Investors and the public alike have long been calling for new banker pay rules that would hopefully prevent financiers from taking on too much risk in the quest for profit. On Thursday, we got them. But the headlines are in some ways bigger than the news. The truth is that many of the “new” rules are already in place. There’s much bigger work still to be done to make our financial system safer.
The rules released by regulators will force many financial institutions to hold back bonuses for at least four years, to make sure that bankers’ deals are actually creating profit without undue risk. They will also claw back bonuses from those who are taking on too much leverage and risk, the sort of things that led to the crisis of 2008. But the truth is that many of the largest banks have been slowly instituting these rules over the last few years. And their profit margins show it. Big banks like Goldman Sachs, which released its latest quarterly earnings this week, are showing single digit returns rather than the high double digits that characterized the post-crisis era.
Part of this is about the market environment itself. Almost everything is up in the air right now. Historic risk models are less and less relevant. (Old correlations and patterns are changing, and new ones have yet to emerge clearly.) The entire nature of economic recovery in a late-stage capitalist society like the U.S. is being rethought. How much growth is really normal? Why isn’t productivity showing up in the figures? And how much of it might actually just accrue to business owners rather than trickling down into the broader economy? What will China’s slowdown mean politically and economically? These are the questions that big banks and all investors are struggling with right now. Their returns (and their bonuses, which are also somewhat down from peaks) show it.
But there is a bigger issue here. It’s one that rarely gets discussed in political debates over Too Big To Fail (TBTF) banks, which are only part of the risk equation in financial markets. Sure, they sit at the center of the financial system.

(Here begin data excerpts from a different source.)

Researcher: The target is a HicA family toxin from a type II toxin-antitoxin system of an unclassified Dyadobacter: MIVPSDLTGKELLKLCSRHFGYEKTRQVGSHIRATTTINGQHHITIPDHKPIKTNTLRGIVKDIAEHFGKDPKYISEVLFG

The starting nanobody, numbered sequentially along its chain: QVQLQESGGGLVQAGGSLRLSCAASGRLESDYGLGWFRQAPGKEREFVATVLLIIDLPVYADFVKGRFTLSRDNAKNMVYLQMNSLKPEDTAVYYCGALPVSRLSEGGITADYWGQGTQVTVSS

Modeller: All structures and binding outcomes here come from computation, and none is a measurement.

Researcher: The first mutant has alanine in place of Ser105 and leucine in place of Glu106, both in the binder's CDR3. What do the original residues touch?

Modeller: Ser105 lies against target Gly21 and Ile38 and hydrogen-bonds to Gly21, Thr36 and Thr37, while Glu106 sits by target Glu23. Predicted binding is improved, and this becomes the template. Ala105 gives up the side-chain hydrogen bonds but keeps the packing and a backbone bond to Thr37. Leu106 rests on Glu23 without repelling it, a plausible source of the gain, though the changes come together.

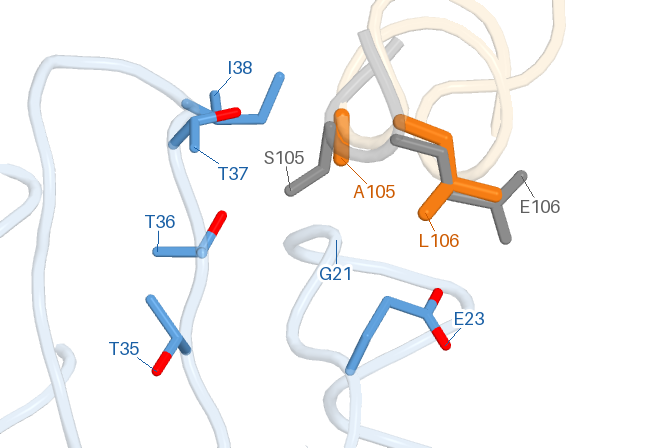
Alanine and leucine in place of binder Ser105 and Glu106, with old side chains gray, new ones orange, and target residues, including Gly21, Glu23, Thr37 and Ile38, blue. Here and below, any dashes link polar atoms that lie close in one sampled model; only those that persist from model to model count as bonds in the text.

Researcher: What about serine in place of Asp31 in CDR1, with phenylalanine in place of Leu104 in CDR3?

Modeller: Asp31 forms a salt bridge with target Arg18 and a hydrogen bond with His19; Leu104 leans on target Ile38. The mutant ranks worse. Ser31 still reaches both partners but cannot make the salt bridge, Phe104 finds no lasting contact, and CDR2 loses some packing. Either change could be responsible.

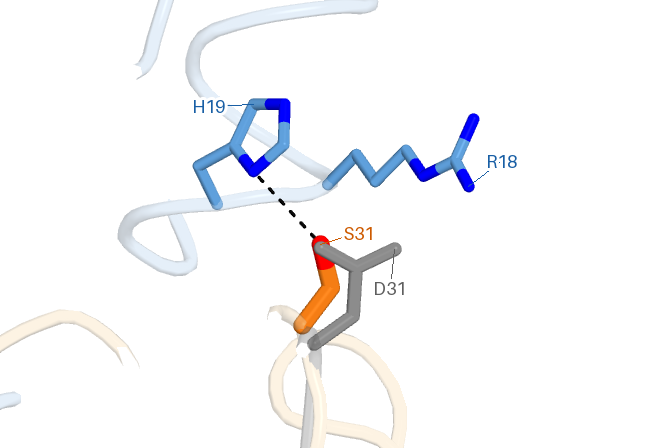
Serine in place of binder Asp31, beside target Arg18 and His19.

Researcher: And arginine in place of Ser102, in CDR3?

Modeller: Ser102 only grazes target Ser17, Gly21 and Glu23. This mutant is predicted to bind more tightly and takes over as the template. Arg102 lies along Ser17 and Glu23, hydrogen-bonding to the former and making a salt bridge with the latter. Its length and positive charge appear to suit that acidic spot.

But there are two other key factors that are making financial markets risky right now, and they won’t be addressed by the new rules.
First, shadow banking – the less regulated sector of the financial markets that includes hedge funds and mutual funds – has taken on much of the risk, and the profit, that used to be held in the TBTF institutions. In a global economy where 30% of sovereign bond yields are negative, they still have every incentive to lever up and take on lots of risks to try and show investors some kind of return. And while those funds aren’t as big as a major Wall Street bank, size isn’t everything – as Lehman Brothers, or Long Term Capital Management, showed.

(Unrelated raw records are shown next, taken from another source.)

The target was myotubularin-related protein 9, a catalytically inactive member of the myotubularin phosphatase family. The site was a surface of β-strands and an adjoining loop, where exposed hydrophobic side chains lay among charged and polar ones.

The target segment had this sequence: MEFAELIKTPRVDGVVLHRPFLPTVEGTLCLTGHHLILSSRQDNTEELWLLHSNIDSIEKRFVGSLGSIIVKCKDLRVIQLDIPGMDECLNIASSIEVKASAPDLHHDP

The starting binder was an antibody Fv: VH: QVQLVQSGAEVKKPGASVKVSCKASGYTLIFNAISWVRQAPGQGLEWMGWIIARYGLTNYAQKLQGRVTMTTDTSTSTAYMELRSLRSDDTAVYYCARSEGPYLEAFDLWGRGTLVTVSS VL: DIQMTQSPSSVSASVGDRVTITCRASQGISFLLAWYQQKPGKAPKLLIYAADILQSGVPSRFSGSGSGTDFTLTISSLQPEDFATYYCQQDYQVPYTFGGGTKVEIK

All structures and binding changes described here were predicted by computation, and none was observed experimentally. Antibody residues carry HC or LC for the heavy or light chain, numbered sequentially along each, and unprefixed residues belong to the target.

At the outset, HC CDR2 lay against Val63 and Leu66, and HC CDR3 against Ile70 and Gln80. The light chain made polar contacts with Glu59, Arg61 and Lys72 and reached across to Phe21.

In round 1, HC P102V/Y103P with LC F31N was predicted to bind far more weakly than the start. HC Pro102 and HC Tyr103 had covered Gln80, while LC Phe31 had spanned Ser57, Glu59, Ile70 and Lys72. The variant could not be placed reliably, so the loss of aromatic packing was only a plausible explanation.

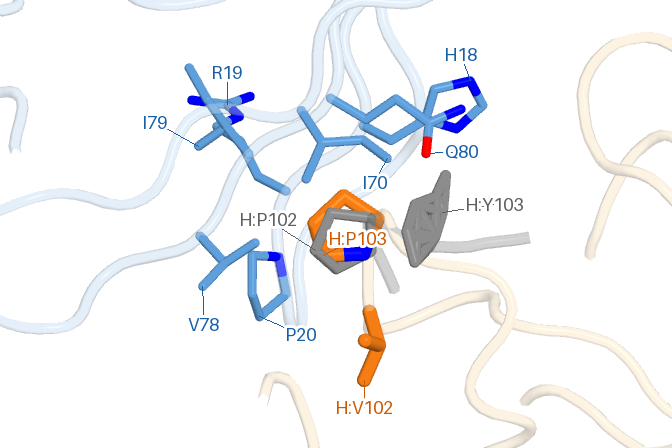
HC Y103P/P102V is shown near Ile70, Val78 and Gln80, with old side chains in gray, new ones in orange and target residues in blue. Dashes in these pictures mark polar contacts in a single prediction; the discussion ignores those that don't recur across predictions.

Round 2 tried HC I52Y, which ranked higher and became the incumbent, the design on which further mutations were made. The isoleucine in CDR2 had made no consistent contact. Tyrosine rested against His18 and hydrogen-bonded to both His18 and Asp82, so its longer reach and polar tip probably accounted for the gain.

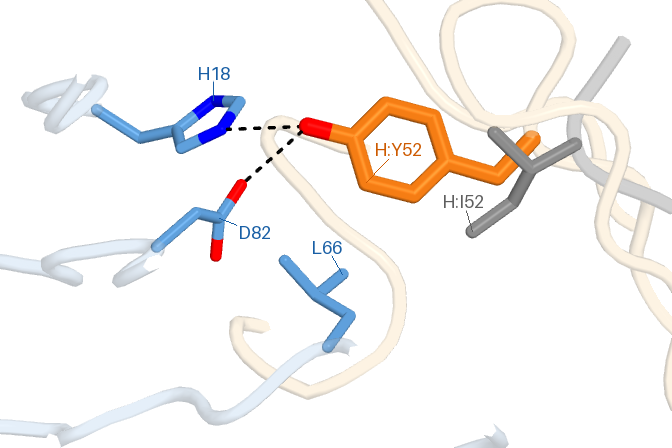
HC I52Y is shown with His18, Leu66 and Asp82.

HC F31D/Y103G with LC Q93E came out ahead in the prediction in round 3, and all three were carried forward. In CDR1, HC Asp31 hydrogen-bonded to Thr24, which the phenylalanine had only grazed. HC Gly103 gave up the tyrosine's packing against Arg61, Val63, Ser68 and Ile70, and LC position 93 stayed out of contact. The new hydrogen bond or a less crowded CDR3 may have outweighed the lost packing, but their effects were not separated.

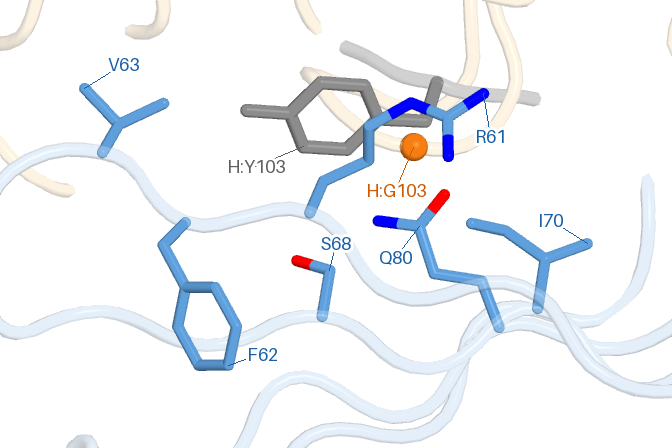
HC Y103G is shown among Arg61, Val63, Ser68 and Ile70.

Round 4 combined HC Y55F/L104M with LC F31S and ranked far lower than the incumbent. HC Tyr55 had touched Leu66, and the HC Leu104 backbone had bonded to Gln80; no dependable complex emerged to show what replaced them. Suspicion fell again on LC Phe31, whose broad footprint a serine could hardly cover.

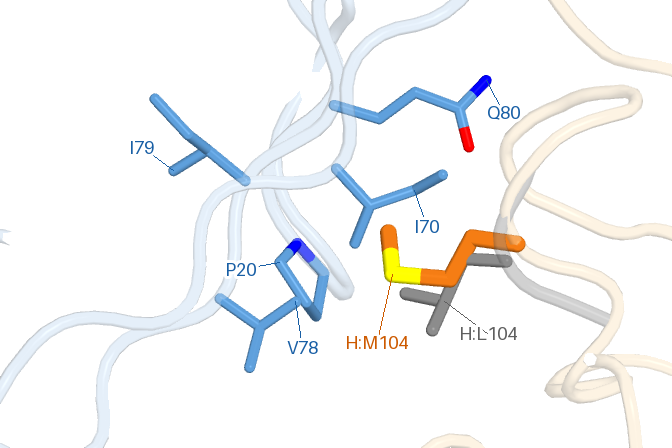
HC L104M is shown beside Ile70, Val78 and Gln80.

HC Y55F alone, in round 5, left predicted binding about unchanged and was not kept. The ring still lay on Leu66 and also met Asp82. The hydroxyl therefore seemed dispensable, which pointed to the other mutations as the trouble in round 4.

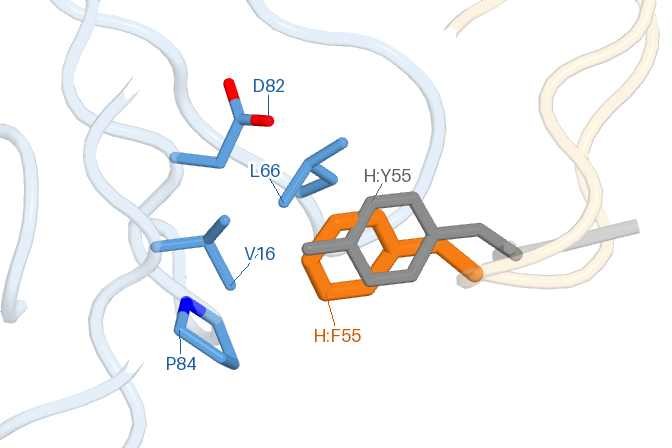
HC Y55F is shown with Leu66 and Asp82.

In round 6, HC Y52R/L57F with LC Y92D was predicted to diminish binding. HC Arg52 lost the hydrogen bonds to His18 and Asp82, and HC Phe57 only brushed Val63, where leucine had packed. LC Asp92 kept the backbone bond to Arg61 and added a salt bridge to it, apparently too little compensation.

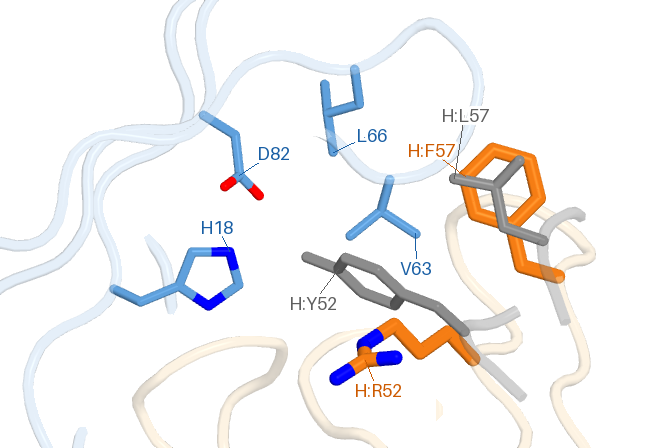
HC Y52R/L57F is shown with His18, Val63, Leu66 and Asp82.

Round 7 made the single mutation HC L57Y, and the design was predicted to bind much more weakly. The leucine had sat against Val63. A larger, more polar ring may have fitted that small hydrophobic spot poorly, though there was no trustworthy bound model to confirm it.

Second, and perhaps more important in terms of the broader economy, is that non-financial companies still have plenty of reasons to take on risk. They are holding trillions on their balance sheets. At least some of it has gone into risky high-yield debt. What’s more, the Dodd-Frank rules don’t require CEO bonuses to be held back over four years so that shareholders and the public can gauge whether corporate leaders are actually making decisions that pay off over the long haul. Until we reform the current system of corporate compensation (which has led to over half of C-suite pay being dolled out in tax-deductible stock options), we will have a system in which earnings look better on paper than they should. (Add in all that tax-deductible compensation and they go down pretty quickly.) CEOs have incentives to bolster their own pay, rather than growing their firms over the long haul. That’s not the same as creating a financial crisis, but it’s very much a part of the slow growth, fragile recovery story. In fact, you could argue it’s a bigger part right now.
Bottom line: It’s great that those Dodd-Frank comp rules are finally kicking in. But it’s hardly news. And there is still plenty of deeper work to be done to make the financial system safer, and our economy more robust.